THE TASK:
Your answer should hold all lines of the entries that include the word "than".

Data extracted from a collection
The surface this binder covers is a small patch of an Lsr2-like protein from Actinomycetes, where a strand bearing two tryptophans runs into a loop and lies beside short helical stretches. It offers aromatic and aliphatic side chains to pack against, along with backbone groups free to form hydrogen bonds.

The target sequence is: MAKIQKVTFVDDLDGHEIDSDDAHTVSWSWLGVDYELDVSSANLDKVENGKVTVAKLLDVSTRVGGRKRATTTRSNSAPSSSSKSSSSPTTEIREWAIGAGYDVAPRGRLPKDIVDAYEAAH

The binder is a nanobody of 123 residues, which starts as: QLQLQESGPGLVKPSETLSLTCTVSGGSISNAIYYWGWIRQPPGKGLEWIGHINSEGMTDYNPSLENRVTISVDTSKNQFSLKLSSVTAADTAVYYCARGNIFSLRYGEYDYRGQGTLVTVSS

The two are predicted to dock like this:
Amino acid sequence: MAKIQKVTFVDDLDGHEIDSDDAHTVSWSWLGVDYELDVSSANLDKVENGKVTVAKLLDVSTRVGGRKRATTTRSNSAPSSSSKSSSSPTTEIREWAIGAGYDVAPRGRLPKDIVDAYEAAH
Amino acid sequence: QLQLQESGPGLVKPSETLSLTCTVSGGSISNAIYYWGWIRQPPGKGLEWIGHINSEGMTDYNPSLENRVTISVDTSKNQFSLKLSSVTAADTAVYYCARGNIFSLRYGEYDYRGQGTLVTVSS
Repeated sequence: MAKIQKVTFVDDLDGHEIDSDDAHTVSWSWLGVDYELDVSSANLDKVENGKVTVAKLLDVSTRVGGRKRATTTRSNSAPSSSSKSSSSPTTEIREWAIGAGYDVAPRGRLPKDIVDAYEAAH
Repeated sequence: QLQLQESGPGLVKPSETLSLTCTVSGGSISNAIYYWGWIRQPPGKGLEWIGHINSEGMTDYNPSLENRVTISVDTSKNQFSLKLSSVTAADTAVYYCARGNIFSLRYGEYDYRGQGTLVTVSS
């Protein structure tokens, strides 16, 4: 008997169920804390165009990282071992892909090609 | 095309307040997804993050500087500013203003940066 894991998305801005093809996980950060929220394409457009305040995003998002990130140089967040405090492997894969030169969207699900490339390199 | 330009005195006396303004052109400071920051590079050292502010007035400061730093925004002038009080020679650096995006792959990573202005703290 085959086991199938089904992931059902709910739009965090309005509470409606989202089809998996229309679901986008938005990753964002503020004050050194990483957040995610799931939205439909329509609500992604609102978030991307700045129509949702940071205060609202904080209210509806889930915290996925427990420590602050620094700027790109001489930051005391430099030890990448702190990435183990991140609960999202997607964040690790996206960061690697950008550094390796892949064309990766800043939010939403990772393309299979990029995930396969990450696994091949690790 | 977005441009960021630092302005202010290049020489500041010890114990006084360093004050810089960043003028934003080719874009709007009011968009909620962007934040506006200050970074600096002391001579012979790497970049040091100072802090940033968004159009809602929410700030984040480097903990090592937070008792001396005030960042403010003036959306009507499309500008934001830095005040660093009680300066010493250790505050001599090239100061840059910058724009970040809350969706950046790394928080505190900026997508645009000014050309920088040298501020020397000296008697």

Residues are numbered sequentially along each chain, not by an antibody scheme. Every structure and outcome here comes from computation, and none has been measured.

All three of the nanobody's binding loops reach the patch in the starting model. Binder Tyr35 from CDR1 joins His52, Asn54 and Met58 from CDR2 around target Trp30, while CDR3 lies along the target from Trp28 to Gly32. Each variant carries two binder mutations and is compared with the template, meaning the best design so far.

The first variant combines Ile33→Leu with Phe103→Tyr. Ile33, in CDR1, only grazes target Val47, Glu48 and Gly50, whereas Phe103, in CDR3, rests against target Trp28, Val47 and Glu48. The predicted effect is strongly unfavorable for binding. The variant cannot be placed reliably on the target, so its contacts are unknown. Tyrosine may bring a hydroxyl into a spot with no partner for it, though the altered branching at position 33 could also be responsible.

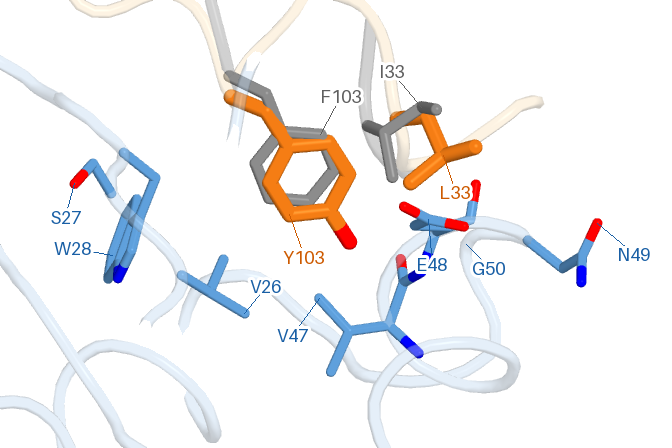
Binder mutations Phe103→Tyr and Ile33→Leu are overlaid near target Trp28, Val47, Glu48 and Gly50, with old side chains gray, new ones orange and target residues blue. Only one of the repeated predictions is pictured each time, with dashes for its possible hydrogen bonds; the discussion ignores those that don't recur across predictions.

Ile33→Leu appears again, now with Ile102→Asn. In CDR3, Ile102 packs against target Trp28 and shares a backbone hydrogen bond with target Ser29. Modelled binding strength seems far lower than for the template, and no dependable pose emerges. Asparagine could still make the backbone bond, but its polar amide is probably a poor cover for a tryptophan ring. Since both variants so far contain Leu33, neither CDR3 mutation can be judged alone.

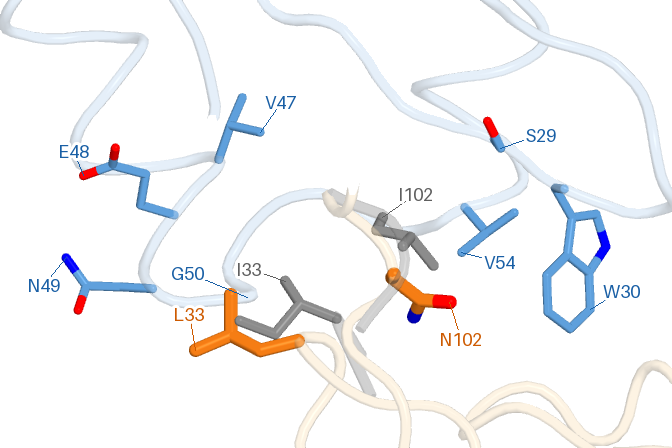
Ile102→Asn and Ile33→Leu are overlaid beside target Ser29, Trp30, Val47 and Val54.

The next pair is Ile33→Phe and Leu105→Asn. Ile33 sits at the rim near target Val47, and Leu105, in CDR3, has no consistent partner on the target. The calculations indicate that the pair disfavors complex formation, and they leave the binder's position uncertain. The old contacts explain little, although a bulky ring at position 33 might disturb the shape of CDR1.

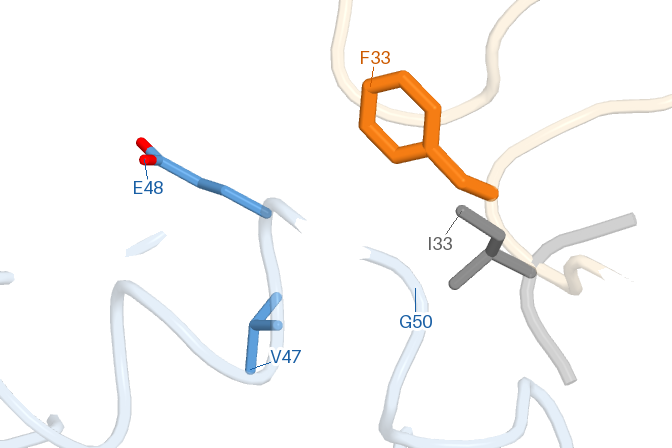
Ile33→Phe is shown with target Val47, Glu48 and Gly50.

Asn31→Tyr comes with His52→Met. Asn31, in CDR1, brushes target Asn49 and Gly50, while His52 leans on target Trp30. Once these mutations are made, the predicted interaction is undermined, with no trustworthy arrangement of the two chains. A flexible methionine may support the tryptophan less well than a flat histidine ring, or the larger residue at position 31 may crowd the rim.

TASK ANSWER:
Ile33→Leu appears again, now with Ile102→Asn. In CDR3, Ile102 packs against target Trp28 and shares a backbone hydrogen bond with target Ser29. Modelled binding strength seems far lower than for the template, and no dependable pose emerges. Asparagine could still make the backbone bond, but its polar amide is probably a poor cover for a tryptophan ring. Since both variants so far contain Leu33, neither CDR3 mutation can be judged alone.
Asn31→Tyr comes with His52→Met. Asn31, in CDR1, brushes target Asn49 and Gly50, while His52 leans on target Trp30. Once these mutations are made, the predicted interaction is undermined, with no trustworthy arrangement of the two chains. A flexible methionine may support the tryptophan less well than a flat histidine ring, or the larger residue at position 31 may crowd the rim.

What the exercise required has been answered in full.